THE TASK - What is needed is a word-for-word transcript of the listing, free of pictures.

DATA EXCERPTS -
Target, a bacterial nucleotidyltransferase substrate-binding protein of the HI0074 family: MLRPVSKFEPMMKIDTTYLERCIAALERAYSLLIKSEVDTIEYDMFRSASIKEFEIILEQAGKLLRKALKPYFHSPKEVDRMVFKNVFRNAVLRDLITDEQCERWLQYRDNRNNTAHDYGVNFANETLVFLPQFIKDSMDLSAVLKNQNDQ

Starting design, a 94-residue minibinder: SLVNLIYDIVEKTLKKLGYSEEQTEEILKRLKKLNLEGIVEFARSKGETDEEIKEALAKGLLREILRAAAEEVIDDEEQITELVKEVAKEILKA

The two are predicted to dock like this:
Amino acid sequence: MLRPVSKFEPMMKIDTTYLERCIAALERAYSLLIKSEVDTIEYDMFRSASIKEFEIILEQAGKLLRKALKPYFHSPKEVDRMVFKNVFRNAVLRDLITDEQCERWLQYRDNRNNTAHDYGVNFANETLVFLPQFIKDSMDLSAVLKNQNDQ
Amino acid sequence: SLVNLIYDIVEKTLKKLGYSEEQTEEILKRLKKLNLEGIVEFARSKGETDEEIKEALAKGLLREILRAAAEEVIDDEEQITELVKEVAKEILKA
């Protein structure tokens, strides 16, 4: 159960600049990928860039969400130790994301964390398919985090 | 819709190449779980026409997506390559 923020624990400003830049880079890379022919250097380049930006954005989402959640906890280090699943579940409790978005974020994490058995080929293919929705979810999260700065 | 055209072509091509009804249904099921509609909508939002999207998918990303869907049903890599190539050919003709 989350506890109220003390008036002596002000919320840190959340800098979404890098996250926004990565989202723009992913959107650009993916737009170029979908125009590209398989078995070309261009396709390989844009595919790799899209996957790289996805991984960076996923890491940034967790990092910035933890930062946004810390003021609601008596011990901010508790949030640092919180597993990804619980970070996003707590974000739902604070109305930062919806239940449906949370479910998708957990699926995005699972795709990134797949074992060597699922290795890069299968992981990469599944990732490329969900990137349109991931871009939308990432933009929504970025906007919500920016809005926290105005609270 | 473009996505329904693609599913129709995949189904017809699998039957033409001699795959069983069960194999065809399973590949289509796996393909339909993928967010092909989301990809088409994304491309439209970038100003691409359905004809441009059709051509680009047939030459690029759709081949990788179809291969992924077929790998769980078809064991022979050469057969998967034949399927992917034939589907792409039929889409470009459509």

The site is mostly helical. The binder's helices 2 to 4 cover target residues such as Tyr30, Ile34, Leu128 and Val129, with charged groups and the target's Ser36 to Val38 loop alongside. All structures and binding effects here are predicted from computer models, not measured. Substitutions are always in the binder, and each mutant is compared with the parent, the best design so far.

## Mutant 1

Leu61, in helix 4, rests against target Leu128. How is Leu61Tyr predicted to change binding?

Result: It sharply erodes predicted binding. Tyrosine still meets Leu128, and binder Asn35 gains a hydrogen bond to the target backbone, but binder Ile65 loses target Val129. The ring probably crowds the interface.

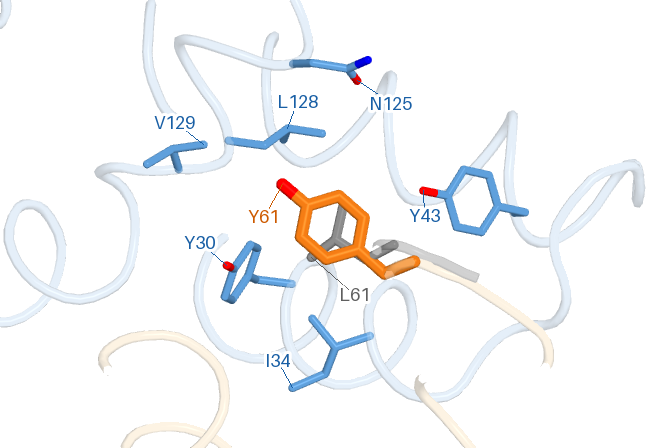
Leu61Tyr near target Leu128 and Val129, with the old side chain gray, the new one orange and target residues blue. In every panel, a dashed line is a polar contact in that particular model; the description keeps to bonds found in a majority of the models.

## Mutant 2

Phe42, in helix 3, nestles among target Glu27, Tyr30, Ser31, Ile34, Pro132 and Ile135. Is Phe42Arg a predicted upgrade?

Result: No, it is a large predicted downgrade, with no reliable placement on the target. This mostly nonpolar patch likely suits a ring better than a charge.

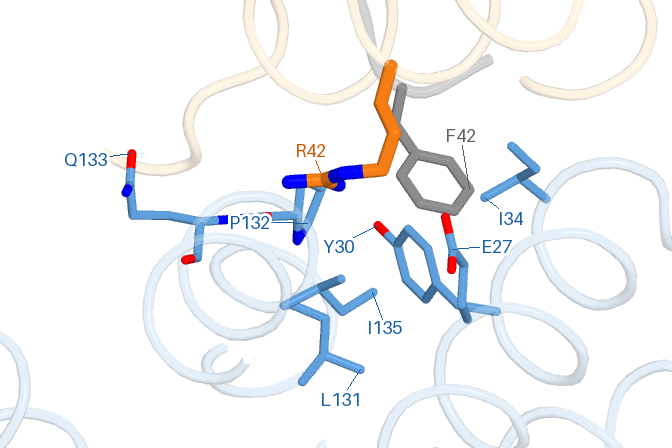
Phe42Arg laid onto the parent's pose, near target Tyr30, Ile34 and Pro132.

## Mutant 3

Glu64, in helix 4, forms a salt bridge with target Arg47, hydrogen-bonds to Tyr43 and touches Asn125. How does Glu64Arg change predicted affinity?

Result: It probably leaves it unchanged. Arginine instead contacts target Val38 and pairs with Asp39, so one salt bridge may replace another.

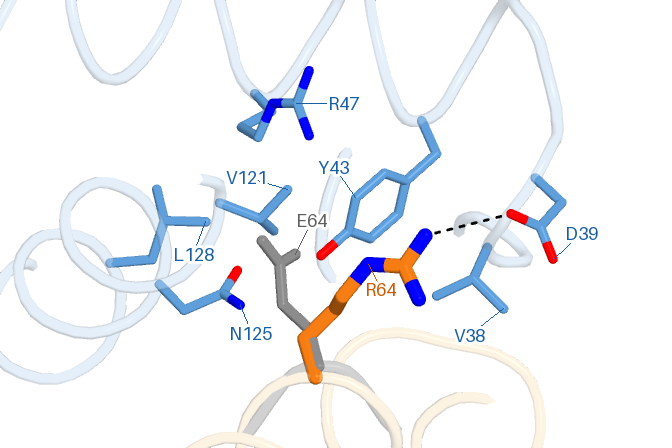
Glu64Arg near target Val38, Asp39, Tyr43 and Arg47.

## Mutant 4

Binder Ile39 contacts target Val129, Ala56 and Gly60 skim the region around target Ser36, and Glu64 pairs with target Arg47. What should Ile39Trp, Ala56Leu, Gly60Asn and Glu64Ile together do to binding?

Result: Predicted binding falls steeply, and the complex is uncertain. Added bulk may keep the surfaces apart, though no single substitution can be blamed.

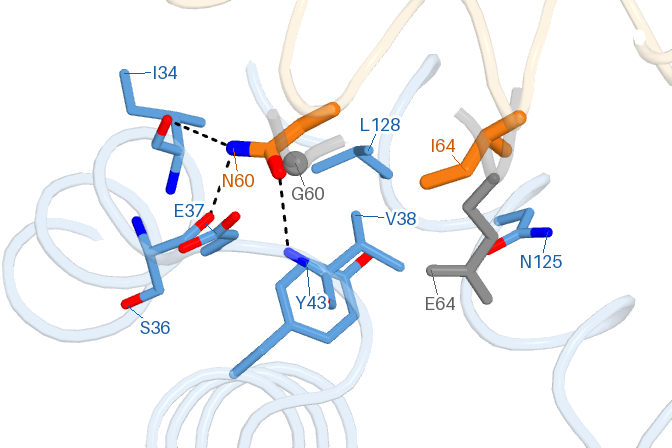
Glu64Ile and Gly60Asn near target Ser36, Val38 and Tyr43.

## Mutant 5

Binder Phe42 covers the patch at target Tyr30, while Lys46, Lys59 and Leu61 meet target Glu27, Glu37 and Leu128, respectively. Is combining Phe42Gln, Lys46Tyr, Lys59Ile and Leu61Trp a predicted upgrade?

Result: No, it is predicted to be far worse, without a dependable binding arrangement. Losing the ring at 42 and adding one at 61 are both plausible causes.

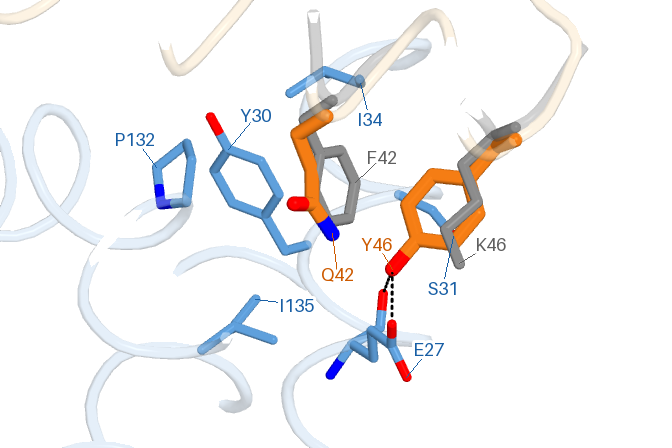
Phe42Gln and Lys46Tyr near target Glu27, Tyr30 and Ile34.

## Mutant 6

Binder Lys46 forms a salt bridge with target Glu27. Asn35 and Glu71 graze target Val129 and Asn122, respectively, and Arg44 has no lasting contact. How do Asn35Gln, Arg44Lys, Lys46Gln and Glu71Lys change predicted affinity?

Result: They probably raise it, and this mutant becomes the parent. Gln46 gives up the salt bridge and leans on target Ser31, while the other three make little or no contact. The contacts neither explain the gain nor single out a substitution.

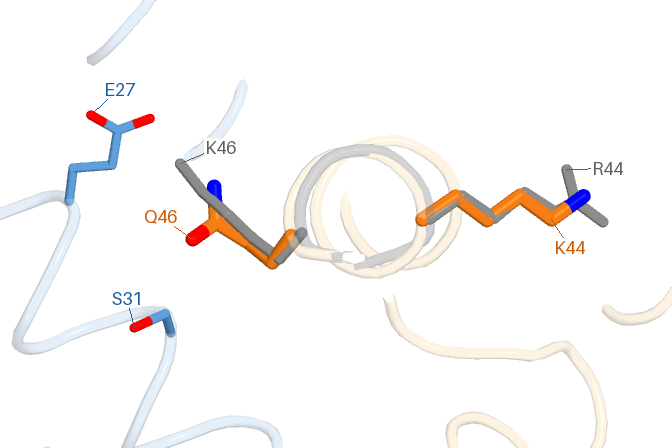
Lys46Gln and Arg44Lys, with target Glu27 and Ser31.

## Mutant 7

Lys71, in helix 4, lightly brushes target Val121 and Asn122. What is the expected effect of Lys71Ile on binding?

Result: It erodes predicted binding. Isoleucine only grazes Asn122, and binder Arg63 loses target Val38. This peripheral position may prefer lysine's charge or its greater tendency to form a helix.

THE COMPLETED TASK -
Target, a bacterial nucleotidyltransferase substrate-binding protein of the HI0074 family: MLRPVSKFEPMMKIDTTYLERCIAALERAYSLLIKSEVDTIEYDMFRSASIKEFEIILEQAGKLLRKALKPYFHSPKEVDRMVFKNVFRNAVLRDLITDEQCERWLQYRDNRNNTAHDYGVNFANETLVFLPQFIKDSMDLSAVLKNQNDQ

Starting design, a 94-residue minibinder: SLVNLIYDIVEKTLKKLGYSEEQTEEILKRLKKLNLEGIVEFARSKGETDEEIKEALAKGLLREILRAAAEEVIDDEEQITELVKEVAKEILKA

The two are predicted to dock like this:
Amino acid sequence: MLRPVSKFEPMMKIDTTYLERCIAALERAYSLLIKSEVDTIEYDMFRSASIKEFEIILEQAGKLLRKALKPYFHSPKEVDRMVFKNVFRNAVLRDLITDEQCERWLQYRDNRNNTAHDYGVNFANETLVFLPQFIKDSMDLSAVLKNQNDQ
Amino acid sequence: SLVNLIYDIVEKTLKKLGYSEEQTEEILKRLKKLNLEGIVEFARSKGETDEEIKEALAKGLLREILRAAAEEVIDDEEQITELVKEVAKEILKA
């Protein structure tokens, strides 16, 4: 159960600049990928860039969400130790994301964390398919985090 | 819709190449779980026409997506390559 923020624990400003830049880079890379022919250097380049930006954005989402959640906890280090699943579940409790978005974020994490058995080929293919929705979810999260700065 | 055209072509091509009804249904099921509609909508939002999207998918990303869907049903890599190539050919003709 989350506890109220003390008036002596002000919320840190959340800098979404890098996250926004990565989202723009992913959107650009993916737009170029979908125009590209398989078995070309261009396709390989844009595919790799899209996957790289996805991984960076996923890491940034967790990092910035933890930062946004810390003021609601008596011990901010508790949030640092919180597993990804619980970070996003707590974000739902604070109305930062919806239940449906949370479910998708957990699926995005699972795709990134797949074992060597699922290795890069299968992981990469599944990732490329969900990137349109991931871009939308990432933009929504970025906007919500920016809005926290105005609270 | 473009996505329904693609599913129709995949189904017809699998039957033409001699795959069983069960194999065809399973590949289509796996393909339909993928967010092909989301990809088409994304491309439209970038100003691409359905004809441009059709051509680009047939030459690029759709081949990788179809291969992924077929790998769980078809064991022979050469057969998967034949399927992917034939589907792409039929889409470009459509």

The site is mostly helical. The binder's helices 2 to 4 cover target residues such as Tyr30, Ile34, Leu128 and Val129, with charged groups and the target's Ser36 to Val38 loop alongside. All structures and binding effects here are predicted from computer models, not measured. Substitutions are always in the binder, and each mutant is compared with the parent, the best design so far.

## Mutant 1

Leu61, in helix 4, rests against target Leu128. How is Leu61Tyr predicted to change binding?

Result: It sharply erodes predicted binding. Tyrosine still meets Leu128, and binder Asn35 gains a hydrogen bond to the target backbone, but binder Ile65 loses target Val129. The ring probably crowds the interface.

Leu61Tyr near target Leu128 and Val129, with the old side chain gray, the new one orange and target residues blue. In every panel, a dashed line is a polar contact in that particular model; the description keeps to bonds found in a majority of the models.

## Mutant 2

Phe42, in helix 3, nestles among target Glu27, Tyr30, Ser31, Ile34, Pro132 and Ile135. Is Phe42Arg a predicted upgrade?

Result: No, it is a large predicted downgrade, with no reliable placement on the target. This mostly nonpolar patch likely suits a ring better than a charge.

Phe42Arg laid onto the parent's pose, near target Tyr30, Ile34 and Pro132.

## Mutant 3

Glu64, in helix 4, forms a salt bridge with target Arg47, hydrogen-bonds to Tyr43 and touches Asn125. How does Glu64Arg change predicted affinity?

Result: It probably leaves it unchanged. Arginine instead contacts target Val38 and pairs with Asp39, so one salt bridge may replace another.

Glu64Arg near target Val38, Asp39, Tyr43 and Arg47.

## Mutant 4

Binder Ile39 contacts target Val129, Ala56 and Gly60 skim the region around target Ser36, and Glu64 pairs with target Arg47. What should Ile39Trp, Ala56Leu, Gly60Asn and Glu64Ile together do to binding?

Result: Predicted binding falls steeply, and the complex is uncertain. Added bulk may keep the surfaces apart, though no single substitution can be blamed.

Glu64Ile and Gly60Asn near target Ser36, Val38 and Tyr43.

## Mutant 5

Binder Phe42 covers the patch at target Tyr30, while Lys46, Lys59 and Leu61 meet target Glu27, Glu37 and Leu128, respectively. Is combining Phe42Gln, Lys46Tyr, Lys59Ile and Leu61Trp a predicted upgrade?

Result: No, it is predicted to be far worse, without a dependable binding arrangement. Losing the ring at 42 and adding one at 61 are both plausible causes.

Phe42Gln and Lys46Tyr near target Glu27, Tyr30 and Ile34.

## Mutant 6

Binder Lys46 forms a salt bridge with target Glu27. Asn35 and Glu71 graze target Val129 and Asn122, respectively, and Arg44 has no lasting contact. How do Asn35Gln, Arg44Lys, Lys46Gln and Glu71Lys change predicted affinity?

Result: They probably raise it, and this mutant becomes the parent. Gln46 gives up the salt bridge and leans on target Ser31, while the other three make little or no contact. The contacts neither explain the gain nor single out a substitution.

Lys46Gln and Arg44Lys, with target Glu27 and Ser31.

## Mutant 7

Lys71, in helix 4, lightly brushes target Val121 and Asn122. What is the expected effect of Lys71Ile on binding?

Result: It erodes predicted binding. Isoleucine only grazes Asn122, and binder Arg63 loses target Val38. This peripheral position may prefer lysine's charge or its greater tendency to form a helix.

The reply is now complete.